START Data in this exercise

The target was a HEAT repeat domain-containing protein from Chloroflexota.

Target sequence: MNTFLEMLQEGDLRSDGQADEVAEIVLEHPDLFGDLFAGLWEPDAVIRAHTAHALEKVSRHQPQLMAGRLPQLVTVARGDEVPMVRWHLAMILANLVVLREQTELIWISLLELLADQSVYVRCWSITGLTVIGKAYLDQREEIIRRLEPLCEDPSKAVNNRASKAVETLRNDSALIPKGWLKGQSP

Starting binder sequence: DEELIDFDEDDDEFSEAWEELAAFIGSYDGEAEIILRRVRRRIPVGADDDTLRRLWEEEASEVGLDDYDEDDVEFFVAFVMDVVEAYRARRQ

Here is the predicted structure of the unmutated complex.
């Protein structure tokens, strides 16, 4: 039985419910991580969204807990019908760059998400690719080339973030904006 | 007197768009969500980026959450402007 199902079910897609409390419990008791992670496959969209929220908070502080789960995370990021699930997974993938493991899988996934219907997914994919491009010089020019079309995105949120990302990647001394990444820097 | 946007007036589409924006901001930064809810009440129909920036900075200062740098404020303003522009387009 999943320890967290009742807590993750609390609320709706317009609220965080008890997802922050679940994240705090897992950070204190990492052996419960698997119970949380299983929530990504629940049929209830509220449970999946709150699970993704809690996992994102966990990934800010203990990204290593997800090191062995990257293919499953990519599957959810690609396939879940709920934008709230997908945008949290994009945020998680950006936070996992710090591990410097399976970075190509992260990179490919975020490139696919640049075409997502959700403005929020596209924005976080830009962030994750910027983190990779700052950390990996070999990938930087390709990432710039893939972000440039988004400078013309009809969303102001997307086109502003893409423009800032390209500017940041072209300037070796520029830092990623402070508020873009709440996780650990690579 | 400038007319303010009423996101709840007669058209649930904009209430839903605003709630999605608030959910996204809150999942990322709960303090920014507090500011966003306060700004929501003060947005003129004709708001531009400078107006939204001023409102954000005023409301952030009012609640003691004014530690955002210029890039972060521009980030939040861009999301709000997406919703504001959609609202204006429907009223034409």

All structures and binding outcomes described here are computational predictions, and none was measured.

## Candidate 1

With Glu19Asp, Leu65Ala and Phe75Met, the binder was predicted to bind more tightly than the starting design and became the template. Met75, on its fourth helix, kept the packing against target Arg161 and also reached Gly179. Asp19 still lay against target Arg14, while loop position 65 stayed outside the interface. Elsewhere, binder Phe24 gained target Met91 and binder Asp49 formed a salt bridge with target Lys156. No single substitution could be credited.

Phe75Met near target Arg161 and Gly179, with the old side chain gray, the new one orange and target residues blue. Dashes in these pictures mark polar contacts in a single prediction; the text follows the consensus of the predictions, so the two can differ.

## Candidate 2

END Data in this exercise

## Exercise goal:
State the number of lines above that hold the string "predicted", with nothing added.

## Answer to the exercise:
2